Me lembrei dessa história quando li uma nota que versava sobre o relógio usado por Luiz Inácio Lula da Silva, um Piaget que custaria R$ 84 000, em evento realizado no dia 26. Uma discussão nas redes sociais teve início com a divulgação da foto que mostrava a mão do ex-presidente acenando para a multidão.

Não foi a primeira vez que Lula recebeu críticas por ser associado ao luxo.

Em 1979, a revista “Manchete” o levou para jantar na boate “Gallery”, a meca dos endinheirados paulistanos, que ficou na moda até o final da década de 1980. Ele havia liderado algumas greves no ABC e tinha obtido projeção nacional na imprensa. Houve surpresa entre os frequentadores e o então líder sindical foi objeto de repreensões. O que ele disse na época? “Eu quero que todo operário ganhe o suficiente para frequentar também o Gallery”.

Diante das reações negativas, Lula nunca mais pisou naquela boate e evitou frequentar locais luxuosos por muito tempo. Fez uma exceção nos anos 1990, quando o jornalista Elio Gaspari o levou para jantar. Gaspari escolheu seu restaurante preferido, o Massimo, hoje extinto. O local, como o Gallery, também tinha um público seleto e preços altos no menu. Desta vez, o frisson não foi o mesmo. “Fui e vi que o pessoal estava pouco ligando para a minha presença”, disse Lula à Folha de S. Paulo.

Os políticos evitam associar seu nome a locais e objetos caros. De um lado, temem perder a conexão com os eleitores mais humildes, que representam a maioria do eleitorado (53 % dos eleitores ganham até dois salários-mínimos). De outro, receiam que eventuais sinais exteriores de riqueza sejam associados à corrupção.

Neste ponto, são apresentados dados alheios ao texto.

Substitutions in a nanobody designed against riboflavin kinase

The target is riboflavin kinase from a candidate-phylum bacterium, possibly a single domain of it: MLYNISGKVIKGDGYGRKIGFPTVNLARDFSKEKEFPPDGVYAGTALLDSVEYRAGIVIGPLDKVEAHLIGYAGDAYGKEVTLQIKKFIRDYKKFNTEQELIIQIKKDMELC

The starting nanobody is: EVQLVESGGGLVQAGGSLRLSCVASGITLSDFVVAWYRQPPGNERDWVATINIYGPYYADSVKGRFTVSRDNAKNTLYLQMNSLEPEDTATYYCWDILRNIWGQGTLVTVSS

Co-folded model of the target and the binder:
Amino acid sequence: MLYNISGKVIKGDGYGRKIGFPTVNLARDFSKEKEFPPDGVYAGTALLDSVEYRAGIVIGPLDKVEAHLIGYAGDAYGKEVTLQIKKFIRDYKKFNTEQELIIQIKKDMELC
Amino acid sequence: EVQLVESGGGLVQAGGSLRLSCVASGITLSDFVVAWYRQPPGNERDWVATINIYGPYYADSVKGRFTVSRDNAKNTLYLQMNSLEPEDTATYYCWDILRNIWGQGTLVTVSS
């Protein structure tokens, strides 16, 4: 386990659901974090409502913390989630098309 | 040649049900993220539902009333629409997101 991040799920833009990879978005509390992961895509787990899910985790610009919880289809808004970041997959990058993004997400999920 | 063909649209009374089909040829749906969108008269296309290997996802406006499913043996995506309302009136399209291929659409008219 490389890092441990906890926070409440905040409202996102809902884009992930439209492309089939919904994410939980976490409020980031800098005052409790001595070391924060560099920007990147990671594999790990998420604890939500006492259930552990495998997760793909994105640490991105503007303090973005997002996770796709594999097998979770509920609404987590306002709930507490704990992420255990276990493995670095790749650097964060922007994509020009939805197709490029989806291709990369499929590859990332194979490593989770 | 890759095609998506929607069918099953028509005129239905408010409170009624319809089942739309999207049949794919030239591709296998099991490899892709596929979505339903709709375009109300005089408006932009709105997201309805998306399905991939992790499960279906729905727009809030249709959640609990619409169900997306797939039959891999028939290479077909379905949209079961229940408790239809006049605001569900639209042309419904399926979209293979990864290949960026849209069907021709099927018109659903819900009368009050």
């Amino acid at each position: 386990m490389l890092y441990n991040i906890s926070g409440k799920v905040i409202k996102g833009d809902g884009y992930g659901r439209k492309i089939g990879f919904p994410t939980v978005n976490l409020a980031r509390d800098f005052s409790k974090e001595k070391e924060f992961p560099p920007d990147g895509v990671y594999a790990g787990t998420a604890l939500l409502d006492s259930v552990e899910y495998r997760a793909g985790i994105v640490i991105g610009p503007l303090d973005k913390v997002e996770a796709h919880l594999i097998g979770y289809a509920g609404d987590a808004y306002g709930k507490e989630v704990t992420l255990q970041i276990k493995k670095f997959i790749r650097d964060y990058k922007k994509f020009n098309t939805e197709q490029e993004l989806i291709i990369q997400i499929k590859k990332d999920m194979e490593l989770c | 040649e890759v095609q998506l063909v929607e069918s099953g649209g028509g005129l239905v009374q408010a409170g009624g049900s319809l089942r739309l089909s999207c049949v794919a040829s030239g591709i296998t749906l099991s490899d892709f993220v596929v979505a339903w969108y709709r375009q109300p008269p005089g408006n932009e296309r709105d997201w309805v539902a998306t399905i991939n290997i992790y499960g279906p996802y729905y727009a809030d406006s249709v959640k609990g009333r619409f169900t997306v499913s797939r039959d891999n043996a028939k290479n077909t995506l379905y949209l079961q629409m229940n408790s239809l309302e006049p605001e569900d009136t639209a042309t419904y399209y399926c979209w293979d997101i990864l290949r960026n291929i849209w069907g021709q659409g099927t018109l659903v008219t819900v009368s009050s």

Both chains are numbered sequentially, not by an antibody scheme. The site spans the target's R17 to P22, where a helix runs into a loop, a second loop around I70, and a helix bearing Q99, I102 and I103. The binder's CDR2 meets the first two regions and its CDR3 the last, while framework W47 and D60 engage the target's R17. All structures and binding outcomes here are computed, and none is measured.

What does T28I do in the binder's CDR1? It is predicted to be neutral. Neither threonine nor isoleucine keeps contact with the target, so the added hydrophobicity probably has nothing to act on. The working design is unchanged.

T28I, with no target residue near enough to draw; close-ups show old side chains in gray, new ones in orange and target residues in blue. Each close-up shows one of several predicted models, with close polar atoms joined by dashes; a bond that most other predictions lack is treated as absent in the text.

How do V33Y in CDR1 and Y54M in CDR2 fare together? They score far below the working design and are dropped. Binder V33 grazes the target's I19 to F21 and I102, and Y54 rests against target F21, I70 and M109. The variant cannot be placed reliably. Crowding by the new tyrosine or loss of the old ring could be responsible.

Essa combinação é perigosa, pois pode ser atacada silenciosamente nas redes sociais. É o tipo de coisa que pode atingir Lula? Talvez não. Mas isso mostra que, daqui para frente, todo o movimento do candidato petista será acompanhado pelos opositores com lupa de alta magnificação. Qualquer descuido, neste sentido, pode ser muito explorado pelos apoiadores de Jair Bolsonaro, que está cerca de dez pontos atrás nas pesquisas.

Neste mundo das redes sociais, todo cuidado é pouco. É como diz Warren Buffet: “São necessários 20 anos para construir uma reputação e apenas cinco minutos para destruí-la”. Em política, como no mundo dos negócios, há inúmeros exemplos dessa cepa.